5.2. Зия Нуриев (репродукция с. портрета, написанного в 1970 г. Новости)
Похожая история случилась с Нуриевым и в 1973 г. Когда он ехал в служебном автомобиле, ему позвонил из Кремля Брежнев, чтобы сообщить о его назначении заместителем председателя Совета министров и о том, что на следующий день он должен явиться на представление к Косыгину. Личного мнения Нуриева опять никто не спрашивал, хотя тот не испытывал особого желания перемещаться на новую должность, поскольку только начинал осваивать министерские обязанности. Но Брежневу было достаточно того, что его коллеги заметили позитивные результаты деятельности Нуриева, о чём он сообщил тому при личной встрече. В качестве заместителя председателя Совета министров Нуриев отвечал за сельское хозяйство и пищевую промышленность, а позднее сфера его ответственности расширилась за счёт вопросов охраны окружающей среды и рационального использования природных ресурсов. На эту тему за несколько месяцев до ухода на пенсию он сделал доклад на сессии Верховного Совета в 1985 г. Он также возглавлял некоторые советские делегации в зарубежные страны[415]. Подобно Всеволжскому, Нуриев собрал богатую коллекцию наград, включая три ордена Ленина, которыми его награждали в связи с пятидесяти–, шестидесяти– и семидесятилетним юбилеями[416]. Он говорил речь на съезде партии в 1966 г., часто выступал на пленумах ЦК и заседаниях Политбюро с сообщениями по сельскохозяйственным вопросам[417]. Но в отличие от Всеволжского профессиональная компетентность Нуриева никогда не подвергалась сомнениям, и он смог уйти на пенсию без ущерба для своей репутации.

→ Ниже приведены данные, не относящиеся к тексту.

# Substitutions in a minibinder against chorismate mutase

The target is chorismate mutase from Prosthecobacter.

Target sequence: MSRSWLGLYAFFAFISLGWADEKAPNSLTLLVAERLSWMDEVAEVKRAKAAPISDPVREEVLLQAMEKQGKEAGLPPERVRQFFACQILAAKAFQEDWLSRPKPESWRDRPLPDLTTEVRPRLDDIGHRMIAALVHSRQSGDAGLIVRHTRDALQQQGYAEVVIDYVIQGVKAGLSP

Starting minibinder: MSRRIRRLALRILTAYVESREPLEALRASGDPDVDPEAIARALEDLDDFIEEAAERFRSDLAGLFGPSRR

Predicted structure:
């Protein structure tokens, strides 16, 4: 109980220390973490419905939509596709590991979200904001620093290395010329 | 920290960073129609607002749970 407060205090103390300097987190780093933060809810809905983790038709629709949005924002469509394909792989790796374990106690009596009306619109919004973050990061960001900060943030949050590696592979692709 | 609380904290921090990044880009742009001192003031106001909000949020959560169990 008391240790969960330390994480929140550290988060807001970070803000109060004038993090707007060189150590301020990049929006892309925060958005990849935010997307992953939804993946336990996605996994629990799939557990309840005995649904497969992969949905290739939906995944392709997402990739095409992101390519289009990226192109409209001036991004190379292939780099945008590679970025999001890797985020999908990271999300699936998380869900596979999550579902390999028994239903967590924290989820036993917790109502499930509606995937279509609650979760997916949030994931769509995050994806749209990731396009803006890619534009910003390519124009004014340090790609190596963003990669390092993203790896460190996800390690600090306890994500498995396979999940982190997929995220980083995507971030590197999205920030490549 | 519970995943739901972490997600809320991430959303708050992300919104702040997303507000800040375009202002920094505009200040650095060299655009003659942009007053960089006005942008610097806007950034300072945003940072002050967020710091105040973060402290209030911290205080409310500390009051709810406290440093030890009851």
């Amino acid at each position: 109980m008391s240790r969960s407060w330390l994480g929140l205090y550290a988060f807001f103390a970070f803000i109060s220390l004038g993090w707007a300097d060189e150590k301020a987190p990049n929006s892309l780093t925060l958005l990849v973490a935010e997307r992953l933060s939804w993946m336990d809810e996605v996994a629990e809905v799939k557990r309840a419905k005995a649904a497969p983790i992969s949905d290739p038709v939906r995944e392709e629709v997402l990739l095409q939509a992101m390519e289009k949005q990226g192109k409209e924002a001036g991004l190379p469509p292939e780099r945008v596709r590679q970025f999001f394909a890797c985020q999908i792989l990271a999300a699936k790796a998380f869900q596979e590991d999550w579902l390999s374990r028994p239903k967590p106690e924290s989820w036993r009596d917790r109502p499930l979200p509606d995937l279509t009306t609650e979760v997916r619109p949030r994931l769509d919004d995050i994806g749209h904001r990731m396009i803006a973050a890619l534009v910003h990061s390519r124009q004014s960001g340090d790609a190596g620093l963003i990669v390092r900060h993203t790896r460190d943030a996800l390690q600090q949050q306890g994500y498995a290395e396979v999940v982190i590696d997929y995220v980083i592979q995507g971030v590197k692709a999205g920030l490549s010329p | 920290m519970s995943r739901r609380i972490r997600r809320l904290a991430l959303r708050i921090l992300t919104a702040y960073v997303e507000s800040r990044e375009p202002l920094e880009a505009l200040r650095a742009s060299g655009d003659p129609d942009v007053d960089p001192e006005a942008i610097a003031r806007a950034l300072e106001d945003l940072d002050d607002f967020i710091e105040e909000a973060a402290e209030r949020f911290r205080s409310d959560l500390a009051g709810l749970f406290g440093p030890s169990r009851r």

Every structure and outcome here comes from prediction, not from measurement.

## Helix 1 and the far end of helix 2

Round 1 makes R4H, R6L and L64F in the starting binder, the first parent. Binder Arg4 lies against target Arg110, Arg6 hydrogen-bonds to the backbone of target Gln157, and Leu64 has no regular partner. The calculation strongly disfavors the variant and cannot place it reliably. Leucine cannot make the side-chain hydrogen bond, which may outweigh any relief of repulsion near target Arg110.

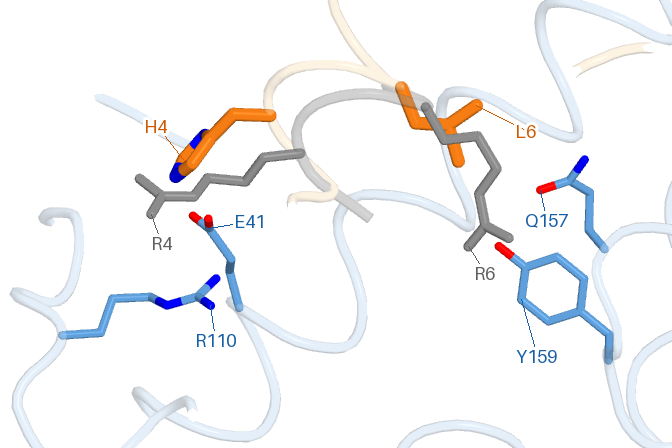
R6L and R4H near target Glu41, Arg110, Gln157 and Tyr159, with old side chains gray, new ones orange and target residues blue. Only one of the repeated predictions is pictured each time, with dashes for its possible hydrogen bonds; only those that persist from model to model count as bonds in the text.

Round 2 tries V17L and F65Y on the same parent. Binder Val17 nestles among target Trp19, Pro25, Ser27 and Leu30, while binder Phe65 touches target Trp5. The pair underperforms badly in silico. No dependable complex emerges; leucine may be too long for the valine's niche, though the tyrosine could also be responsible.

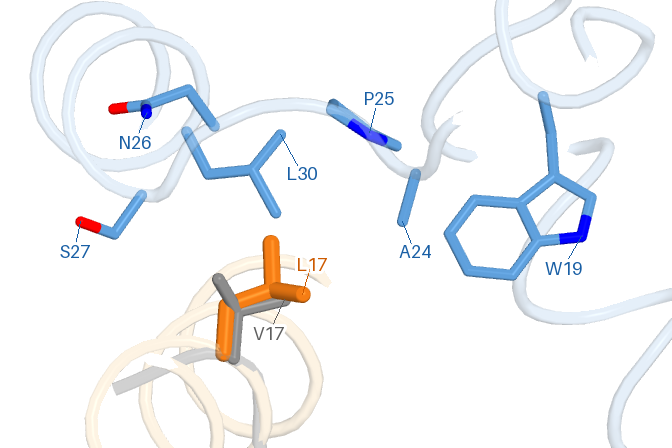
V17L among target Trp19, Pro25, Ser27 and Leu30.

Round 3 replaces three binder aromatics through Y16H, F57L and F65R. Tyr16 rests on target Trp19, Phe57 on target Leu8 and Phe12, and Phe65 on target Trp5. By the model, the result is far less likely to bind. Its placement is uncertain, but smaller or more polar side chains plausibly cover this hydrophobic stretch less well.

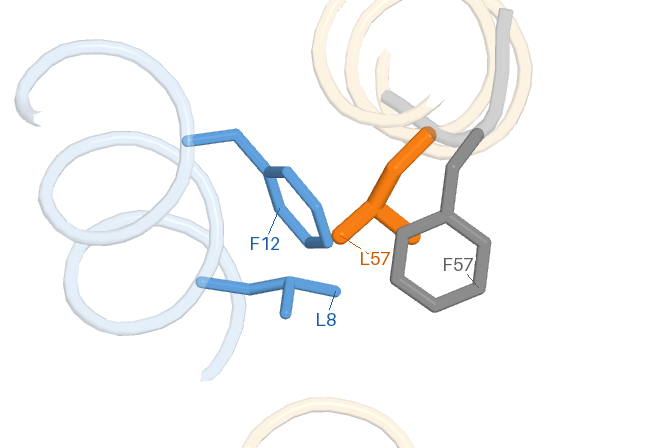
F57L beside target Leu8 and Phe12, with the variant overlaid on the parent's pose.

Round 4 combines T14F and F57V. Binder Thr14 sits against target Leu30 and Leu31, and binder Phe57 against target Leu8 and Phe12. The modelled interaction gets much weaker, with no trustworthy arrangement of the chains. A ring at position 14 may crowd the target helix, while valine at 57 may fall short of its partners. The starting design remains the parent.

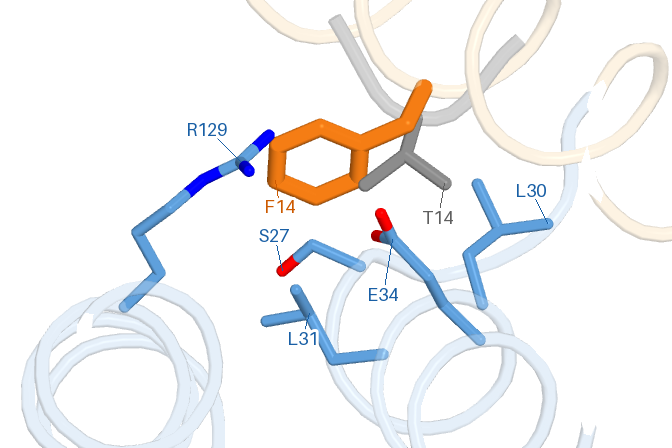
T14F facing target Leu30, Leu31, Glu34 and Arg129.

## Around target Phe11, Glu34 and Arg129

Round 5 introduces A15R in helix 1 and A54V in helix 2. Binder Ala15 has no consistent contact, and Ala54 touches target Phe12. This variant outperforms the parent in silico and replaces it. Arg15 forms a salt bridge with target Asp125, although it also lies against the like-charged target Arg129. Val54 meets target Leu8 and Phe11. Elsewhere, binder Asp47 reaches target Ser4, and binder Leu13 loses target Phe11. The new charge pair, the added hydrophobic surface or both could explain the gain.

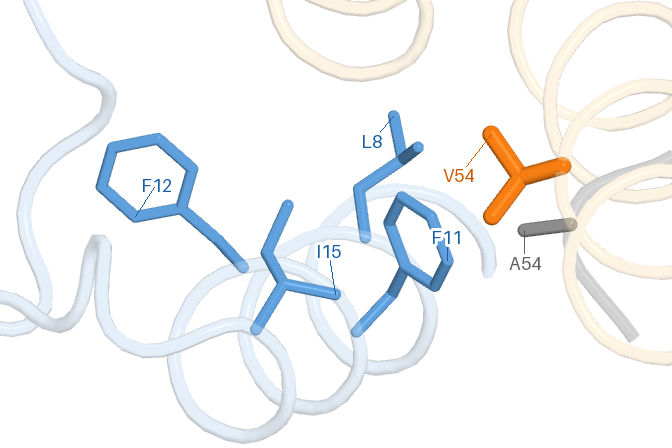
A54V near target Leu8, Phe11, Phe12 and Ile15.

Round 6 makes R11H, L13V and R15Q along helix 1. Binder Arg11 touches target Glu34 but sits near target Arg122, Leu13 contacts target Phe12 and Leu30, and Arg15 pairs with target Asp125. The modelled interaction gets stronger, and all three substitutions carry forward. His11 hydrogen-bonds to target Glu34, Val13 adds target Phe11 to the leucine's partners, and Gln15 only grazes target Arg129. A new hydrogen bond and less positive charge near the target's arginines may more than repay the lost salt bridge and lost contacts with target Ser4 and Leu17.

Нуриев присутствовал на XIX съезде партии в 1952 г. и слышал заключительное выступление Сталина. Но намного более тесные отношения сложились у него с Хрущёвым, который в 1964 г. посетил Башкирию и с которым Нуриев довольно часто контактировал напрямую. Энергичному и глубоко заинтересованному проблемами оживления экономики Хрущёву, по мнению Нуриева, недоставало культуры. Как-то Хрущёв собрался на пленуме ЦК раскритиковать Нуриева за плохое знание сортов кукурузы, но тот сумел доказать, что хорошо разбирается в пшенице, ржи, ячмене и во всех других культурах, выращиваемых в его республике. Нуриев полагал, что создание совнархозов трудно назвать примером авантюризма, по крайне мере с точки зрения интересов Башкирии, где промышленное производство за семь лет существования совнархозов удвоилось. Но разделение партийных комитетов на промышленные и сельскохозяйственные Нуриев, как и Всеволжский, считал бессмысленным экспериментом. При этом он утверждал, что Хрущёв, увлечённый созданием совнархозов, стал уделять меньше внимания проблемам сельского хозяйства.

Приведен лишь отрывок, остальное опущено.